Grilled chicken, avocado, and lime dressing tossed with veggies for a vibrant, satisfying salad meal.
# Components:
→ Chicken
01 - 2 large boneless, skinless chicken breasts (approximately 500 grams)
02 - 1 tablespoon olive oil
03 - 1 teaspoon paprika
04 - 1/2 teaspoon garlic powder
05 - Salt, to taste
06 - Black pepper, to taste
→ Salad Components
07 - 2 ripe avocados, diced
08 - 120 grams cherry tomatoes, halved
09 - 1 small red onion, thinly sliced
10 - 60 grams baby spinach or mixed greens
11 - 1 small cucumber, sliced
12 - 2 tablespoons fresh cilantro, chopped
→ Lime Dressing
13 - 3 tablespoons extra-virgin olive oil
14 - Juice of 2 limes
15 - 1 teaspoon honey
16 - 1/2 teaspoon Dijon mustard
17 - Salt, to taste
18 - Black pepper, to taste
# Preparation Steps:
01 - Preheat a grill pan or outdoor grill to medium-high heat.

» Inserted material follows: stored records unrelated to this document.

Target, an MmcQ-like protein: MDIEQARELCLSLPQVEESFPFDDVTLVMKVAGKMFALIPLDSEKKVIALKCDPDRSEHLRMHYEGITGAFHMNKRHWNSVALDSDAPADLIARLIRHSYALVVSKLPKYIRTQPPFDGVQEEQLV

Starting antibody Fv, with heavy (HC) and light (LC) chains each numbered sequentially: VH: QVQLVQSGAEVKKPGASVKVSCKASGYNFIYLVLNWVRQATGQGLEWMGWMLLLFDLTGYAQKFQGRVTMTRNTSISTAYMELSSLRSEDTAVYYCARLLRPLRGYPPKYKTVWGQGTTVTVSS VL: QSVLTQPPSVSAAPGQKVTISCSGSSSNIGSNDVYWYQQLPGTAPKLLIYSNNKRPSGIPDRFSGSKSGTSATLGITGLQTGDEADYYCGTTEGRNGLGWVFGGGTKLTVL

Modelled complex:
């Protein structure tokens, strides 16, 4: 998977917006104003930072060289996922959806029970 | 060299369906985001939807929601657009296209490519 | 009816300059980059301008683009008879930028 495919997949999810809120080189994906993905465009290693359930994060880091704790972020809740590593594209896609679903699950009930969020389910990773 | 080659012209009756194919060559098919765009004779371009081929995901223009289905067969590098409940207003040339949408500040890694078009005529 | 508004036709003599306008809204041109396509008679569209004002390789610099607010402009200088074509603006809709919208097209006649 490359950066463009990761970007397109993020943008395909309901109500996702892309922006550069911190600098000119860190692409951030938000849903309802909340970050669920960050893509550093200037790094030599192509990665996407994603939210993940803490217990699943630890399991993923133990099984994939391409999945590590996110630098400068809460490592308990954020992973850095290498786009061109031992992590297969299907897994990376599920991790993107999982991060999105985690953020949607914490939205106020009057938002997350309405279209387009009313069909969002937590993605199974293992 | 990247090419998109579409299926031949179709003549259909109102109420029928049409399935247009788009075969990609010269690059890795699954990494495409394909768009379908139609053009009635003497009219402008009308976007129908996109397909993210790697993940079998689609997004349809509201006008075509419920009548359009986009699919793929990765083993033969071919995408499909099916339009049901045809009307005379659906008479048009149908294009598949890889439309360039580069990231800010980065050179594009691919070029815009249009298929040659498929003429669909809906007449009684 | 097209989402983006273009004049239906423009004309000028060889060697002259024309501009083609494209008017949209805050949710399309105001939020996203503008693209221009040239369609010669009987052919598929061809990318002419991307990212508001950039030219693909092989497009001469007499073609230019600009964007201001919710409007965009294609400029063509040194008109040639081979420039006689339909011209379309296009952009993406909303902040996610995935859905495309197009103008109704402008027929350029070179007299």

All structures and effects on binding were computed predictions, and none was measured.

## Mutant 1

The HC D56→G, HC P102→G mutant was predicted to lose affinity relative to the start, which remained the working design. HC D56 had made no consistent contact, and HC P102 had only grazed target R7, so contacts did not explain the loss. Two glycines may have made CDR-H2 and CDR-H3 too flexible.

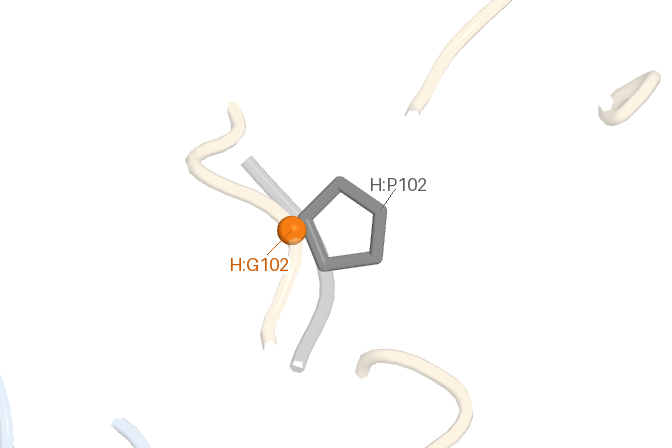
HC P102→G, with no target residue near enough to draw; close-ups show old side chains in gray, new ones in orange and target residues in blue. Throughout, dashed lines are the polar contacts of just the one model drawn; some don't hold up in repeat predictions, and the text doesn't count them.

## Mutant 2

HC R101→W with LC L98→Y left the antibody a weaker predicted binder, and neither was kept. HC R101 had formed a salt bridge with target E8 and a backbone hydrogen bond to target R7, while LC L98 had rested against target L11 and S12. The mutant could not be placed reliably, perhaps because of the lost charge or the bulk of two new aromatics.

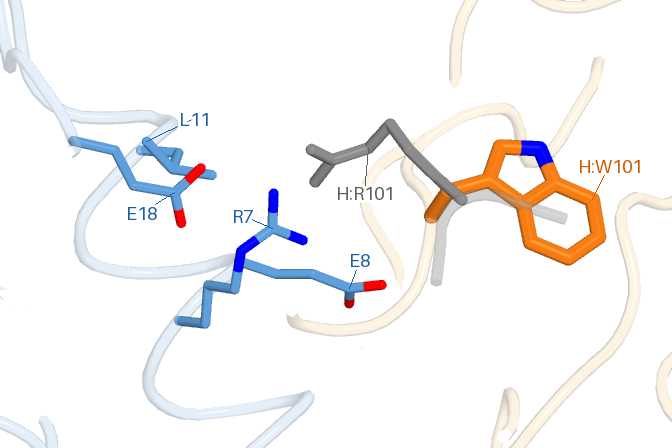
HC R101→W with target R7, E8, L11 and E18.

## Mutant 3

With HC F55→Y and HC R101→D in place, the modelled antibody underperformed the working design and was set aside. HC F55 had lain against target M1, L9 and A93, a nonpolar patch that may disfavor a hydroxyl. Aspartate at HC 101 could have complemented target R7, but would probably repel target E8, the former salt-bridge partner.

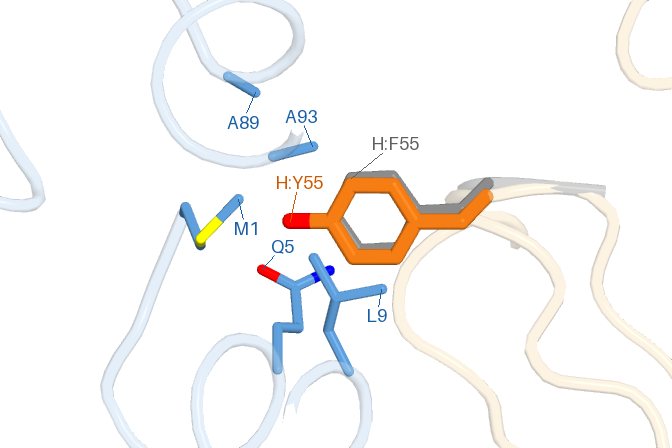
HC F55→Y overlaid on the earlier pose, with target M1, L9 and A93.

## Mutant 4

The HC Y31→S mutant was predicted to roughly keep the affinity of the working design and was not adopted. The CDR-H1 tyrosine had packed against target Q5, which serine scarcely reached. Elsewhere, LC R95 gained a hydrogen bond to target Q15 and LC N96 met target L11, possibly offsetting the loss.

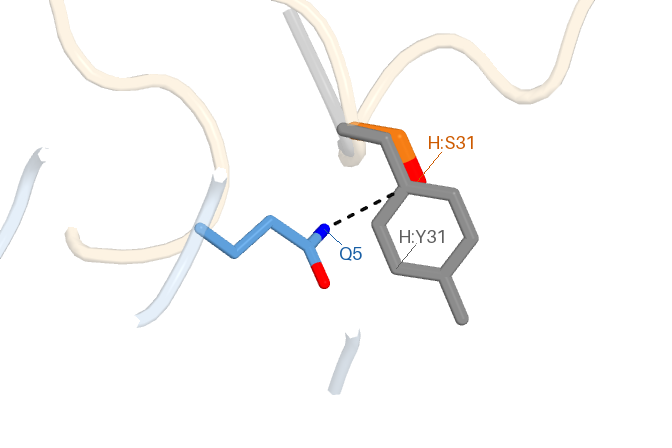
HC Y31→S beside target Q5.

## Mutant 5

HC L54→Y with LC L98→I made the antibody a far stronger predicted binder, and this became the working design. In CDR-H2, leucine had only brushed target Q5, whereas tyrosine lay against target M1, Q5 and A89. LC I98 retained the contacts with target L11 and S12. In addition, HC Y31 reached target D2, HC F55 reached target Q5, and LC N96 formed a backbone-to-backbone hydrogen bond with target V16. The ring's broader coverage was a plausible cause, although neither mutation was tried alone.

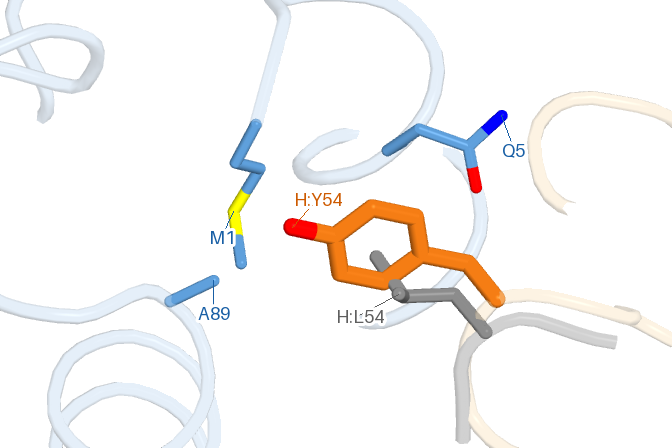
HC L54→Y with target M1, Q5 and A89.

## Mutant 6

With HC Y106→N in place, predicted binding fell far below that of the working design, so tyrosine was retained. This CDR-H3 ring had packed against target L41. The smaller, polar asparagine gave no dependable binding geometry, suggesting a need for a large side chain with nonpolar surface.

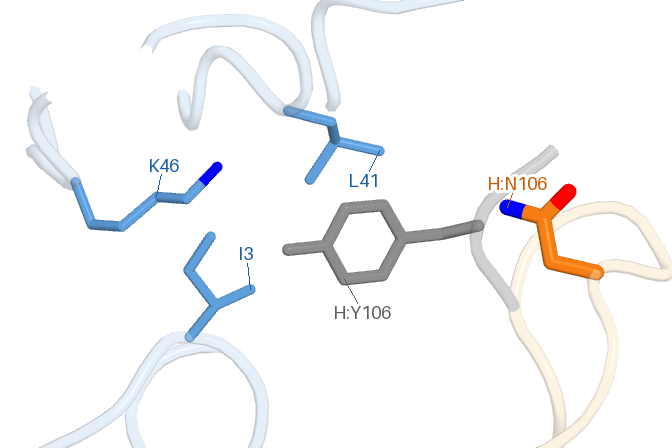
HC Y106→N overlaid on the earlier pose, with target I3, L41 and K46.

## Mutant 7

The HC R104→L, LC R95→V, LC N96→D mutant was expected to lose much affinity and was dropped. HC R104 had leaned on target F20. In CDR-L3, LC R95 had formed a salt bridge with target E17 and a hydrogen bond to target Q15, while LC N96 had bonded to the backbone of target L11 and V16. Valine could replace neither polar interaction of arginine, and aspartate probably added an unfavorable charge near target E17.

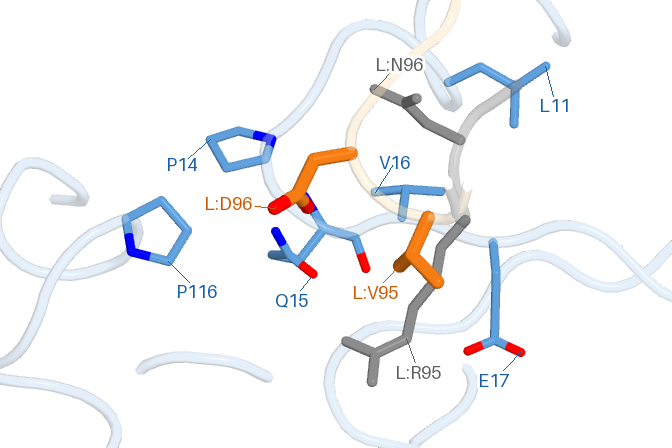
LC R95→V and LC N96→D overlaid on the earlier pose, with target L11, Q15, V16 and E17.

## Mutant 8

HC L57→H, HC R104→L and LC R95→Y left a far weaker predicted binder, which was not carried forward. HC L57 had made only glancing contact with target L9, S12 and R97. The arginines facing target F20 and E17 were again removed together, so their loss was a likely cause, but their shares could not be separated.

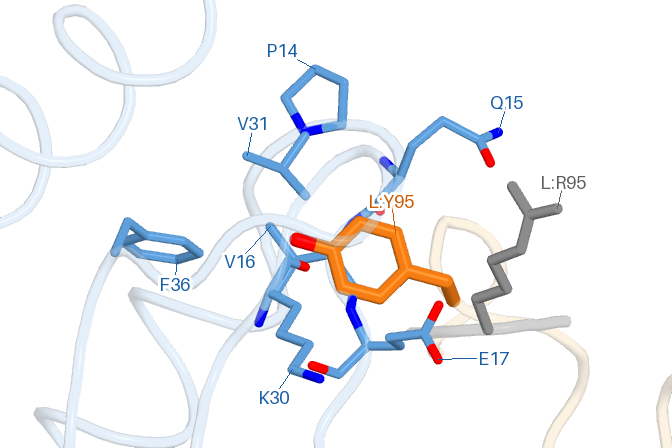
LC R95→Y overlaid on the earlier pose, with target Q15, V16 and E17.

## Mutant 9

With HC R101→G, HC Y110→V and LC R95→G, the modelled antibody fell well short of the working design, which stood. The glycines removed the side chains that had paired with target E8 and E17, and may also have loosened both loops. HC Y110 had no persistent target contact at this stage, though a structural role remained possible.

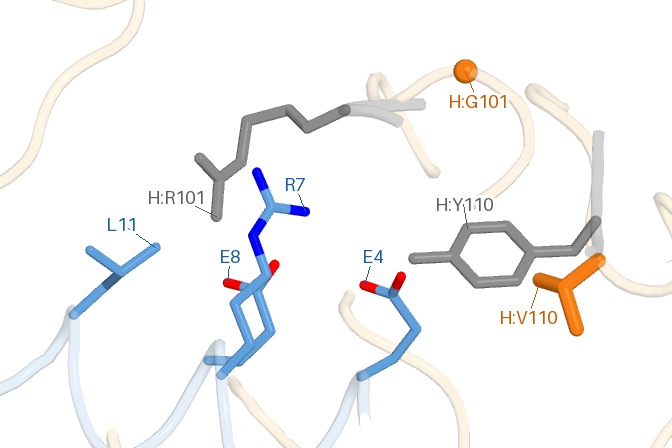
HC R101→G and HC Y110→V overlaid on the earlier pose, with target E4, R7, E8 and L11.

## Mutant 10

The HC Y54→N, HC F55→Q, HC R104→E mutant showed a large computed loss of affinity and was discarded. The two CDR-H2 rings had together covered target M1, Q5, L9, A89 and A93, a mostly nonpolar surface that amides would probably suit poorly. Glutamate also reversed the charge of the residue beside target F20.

02 - Brush chicken breasts with olive oil, then season generously with paprika, garlic powder, salt, and black pepper.
03 - Grill chicken for 6 to 7 minutes per side, or until fully cooked and internal juices run clear. Remove from heat, allow to rest for 5 minutes, then slice thinly.

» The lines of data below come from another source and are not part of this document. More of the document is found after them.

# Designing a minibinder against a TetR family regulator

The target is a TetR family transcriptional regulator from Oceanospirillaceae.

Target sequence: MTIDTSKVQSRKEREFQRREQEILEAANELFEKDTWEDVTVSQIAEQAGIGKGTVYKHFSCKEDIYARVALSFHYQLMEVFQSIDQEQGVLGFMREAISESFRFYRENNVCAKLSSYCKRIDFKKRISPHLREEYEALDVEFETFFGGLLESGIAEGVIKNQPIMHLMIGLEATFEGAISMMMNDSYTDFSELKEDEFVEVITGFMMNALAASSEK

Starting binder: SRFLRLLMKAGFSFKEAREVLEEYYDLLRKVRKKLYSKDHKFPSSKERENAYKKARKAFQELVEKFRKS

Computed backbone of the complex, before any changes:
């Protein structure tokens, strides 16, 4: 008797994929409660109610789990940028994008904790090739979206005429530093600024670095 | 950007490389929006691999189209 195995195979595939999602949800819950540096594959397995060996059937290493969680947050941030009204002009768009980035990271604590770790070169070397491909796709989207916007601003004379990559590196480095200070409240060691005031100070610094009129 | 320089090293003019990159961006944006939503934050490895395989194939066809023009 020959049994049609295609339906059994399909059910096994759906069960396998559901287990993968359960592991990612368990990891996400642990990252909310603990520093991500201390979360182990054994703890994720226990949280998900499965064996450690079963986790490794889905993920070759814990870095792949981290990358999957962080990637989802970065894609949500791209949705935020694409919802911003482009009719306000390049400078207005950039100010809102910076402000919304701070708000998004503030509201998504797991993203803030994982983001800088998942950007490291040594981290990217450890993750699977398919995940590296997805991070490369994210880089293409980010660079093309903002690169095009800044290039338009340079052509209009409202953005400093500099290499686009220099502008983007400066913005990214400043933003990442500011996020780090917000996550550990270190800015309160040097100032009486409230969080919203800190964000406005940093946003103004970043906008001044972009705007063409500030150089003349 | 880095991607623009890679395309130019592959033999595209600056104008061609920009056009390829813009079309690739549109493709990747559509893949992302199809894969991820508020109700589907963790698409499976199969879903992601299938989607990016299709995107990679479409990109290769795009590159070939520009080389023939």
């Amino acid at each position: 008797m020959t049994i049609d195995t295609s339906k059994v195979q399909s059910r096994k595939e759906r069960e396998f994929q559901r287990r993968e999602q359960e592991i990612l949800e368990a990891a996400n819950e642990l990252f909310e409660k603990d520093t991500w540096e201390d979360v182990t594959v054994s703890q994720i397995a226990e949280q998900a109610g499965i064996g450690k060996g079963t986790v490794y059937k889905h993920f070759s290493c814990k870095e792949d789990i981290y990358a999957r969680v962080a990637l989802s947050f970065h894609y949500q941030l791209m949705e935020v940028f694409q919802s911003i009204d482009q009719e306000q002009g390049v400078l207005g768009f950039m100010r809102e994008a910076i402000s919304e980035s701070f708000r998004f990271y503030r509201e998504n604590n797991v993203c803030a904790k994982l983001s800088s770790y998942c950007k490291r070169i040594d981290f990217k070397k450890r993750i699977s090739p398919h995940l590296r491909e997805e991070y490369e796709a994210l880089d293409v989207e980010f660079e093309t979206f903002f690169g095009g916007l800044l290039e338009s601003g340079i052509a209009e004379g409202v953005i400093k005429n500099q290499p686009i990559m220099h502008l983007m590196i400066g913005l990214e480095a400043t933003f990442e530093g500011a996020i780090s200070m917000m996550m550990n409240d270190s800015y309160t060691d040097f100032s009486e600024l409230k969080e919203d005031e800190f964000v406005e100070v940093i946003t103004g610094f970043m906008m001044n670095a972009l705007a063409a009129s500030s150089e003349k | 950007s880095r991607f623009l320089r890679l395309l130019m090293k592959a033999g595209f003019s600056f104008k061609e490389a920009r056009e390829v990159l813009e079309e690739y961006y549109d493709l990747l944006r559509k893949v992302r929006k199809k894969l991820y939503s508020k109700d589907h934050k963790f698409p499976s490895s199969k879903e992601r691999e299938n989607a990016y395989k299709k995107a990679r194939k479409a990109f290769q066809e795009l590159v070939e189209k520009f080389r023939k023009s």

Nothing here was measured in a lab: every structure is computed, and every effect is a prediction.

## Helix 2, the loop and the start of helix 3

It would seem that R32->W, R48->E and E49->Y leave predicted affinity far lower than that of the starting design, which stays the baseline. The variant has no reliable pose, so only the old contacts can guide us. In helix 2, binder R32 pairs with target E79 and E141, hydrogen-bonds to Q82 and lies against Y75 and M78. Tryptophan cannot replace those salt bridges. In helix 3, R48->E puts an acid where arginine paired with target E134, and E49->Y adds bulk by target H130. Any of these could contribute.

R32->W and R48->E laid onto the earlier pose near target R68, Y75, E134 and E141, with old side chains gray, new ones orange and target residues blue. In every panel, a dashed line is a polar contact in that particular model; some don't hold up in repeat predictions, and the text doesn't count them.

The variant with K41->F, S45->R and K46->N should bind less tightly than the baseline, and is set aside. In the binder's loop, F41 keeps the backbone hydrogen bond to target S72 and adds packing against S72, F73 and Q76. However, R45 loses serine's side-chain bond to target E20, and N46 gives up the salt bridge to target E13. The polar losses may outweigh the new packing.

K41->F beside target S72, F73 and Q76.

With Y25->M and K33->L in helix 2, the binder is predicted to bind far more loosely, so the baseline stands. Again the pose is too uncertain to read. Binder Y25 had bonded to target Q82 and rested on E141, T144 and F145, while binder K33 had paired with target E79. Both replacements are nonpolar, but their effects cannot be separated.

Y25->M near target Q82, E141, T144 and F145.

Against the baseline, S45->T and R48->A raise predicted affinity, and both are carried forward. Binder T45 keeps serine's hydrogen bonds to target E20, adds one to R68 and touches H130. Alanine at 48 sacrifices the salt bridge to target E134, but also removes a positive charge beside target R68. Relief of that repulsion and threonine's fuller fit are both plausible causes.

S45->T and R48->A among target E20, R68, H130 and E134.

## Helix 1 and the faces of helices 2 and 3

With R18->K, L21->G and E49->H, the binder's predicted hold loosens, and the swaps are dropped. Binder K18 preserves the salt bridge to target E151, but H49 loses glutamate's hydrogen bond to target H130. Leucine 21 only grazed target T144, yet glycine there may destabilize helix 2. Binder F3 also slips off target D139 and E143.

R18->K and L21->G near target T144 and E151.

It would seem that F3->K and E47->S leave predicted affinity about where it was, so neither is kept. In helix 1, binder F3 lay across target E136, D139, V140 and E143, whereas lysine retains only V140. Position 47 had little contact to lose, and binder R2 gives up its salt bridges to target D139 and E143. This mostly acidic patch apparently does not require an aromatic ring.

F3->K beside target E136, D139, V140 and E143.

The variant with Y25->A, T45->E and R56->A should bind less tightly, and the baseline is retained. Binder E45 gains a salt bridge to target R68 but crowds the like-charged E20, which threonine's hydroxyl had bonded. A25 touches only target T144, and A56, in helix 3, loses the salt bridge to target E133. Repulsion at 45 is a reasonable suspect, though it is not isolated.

04 - In a large salad bowl, combine diced avocados, halved cherry tomatoes, thinly sliced red onion, spinach or mixed greens, sliced cucumber, and chopped cilantro.

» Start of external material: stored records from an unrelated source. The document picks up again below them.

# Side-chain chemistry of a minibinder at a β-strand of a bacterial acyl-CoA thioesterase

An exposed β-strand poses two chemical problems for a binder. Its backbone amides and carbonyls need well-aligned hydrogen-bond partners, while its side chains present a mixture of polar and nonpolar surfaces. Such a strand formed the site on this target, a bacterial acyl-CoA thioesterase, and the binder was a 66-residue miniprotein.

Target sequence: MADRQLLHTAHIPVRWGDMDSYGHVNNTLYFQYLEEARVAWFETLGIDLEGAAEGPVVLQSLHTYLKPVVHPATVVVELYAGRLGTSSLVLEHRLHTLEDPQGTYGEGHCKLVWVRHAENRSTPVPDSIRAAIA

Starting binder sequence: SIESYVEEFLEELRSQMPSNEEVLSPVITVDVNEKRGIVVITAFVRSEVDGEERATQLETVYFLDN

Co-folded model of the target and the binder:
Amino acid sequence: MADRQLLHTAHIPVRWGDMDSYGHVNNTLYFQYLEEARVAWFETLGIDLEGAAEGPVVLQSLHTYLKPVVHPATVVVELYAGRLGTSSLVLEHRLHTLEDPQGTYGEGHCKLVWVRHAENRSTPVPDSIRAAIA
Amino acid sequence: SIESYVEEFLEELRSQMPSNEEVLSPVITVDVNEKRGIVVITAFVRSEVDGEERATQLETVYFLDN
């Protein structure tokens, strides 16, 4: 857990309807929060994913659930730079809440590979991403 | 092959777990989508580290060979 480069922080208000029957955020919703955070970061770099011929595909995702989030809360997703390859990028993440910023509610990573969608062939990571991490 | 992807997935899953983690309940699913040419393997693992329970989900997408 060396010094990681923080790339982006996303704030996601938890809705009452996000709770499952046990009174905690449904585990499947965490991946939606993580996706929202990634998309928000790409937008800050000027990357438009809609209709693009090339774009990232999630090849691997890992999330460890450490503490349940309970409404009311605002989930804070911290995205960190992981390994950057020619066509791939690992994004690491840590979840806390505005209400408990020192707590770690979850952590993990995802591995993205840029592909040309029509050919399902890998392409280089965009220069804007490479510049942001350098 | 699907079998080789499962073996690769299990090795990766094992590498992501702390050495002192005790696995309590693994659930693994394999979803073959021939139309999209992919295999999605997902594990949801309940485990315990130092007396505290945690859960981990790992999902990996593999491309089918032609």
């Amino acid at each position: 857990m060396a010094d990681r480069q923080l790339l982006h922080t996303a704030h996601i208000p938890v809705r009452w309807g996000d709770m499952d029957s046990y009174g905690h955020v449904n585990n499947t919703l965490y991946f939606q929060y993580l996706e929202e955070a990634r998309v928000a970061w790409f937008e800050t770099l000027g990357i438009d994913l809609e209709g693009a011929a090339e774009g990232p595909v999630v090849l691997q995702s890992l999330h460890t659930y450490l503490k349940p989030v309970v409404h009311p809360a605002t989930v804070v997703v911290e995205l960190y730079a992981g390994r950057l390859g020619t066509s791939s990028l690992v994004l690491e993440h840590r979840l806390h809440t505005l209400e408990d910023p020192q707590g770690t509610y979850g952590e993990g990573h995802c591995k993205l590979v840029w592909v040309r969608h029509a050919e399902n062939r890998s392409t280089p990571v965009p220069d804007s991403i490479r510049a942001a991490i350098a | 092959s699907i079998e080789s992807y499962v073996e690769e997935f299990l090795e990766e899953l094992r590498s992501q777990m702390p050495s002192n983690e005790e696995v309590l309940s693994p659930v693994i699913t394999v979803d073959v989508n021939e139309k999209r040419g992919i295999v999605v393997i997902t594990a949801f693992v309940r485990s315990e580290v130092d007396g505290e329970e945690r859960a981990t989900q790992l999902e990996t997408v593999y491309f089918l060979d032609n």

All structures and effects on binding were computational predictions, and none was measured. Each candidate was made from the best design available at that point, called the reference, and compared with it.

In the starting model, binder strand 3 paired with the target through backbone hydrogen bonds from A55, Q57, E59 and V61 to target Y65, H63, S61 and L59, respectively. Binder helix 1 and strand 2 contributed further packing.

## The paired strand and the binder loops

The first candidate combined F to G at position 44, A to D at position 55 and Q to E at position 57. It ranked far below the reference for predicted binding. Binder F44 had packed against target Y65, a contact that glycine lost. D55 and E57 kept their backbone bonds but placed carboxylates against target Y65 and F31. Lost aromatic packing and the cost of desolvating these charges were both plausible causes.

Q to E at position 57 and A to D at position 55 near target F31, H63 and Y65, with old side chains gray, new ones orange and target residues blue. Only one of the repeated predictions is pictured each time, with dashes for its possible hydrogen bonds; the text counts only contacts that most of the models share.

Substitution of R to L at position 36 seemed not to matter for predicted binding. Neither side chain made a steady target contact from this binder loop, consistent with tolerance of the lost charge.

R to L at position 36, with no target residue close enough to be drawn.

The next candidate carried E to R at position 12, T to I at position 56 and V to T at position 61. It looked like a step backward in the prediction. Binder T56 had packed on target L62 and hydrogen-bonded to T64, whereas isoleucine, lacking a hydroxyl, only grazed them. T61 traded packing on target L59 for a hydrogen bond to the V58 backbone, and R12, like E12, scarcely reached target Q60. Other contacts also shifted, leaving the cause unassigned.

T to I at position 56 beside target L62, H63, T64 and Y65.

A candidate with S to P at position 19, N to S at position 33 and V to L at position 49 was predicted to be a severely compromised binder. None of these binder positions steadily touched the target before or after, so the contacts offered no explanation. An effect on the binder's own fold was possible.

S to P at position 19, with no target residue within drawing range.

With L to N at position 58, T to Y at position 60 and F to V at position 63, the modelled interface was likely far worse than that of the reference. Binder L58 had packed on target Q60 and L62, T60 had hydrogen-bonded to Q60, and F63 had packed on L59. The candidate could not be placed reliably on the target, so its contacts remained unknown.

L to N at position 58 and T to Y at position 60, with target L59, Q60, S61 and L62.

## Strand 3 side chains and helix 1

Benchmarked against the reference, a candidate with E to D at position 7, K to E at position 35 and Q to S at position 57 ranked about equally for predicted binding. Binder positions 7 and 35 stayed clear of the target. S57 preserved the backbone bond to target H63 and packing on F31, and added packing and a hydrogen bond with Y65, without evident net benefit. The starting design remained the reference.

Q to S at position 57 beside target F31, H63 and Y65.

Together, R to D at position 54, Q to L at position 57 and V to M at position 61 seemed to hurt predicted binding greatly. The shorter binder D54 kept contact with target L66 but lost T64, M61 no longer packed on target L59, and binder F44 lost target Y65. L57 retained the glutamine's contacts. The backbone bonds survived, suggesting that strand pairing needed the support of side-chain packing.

05 - In a small bowl, whisk together extra-virgin olive oil, fresh lime juice, honey, Dijon mustard, salt, and black pepper until emulsified.
06 - Add the sliced grilled chicken to the salad bowl. Drizzle with the prepared lime dressing and toss gently to coat all ingredients. Serve immediately, garnishing with additional fresh cilantro if desired.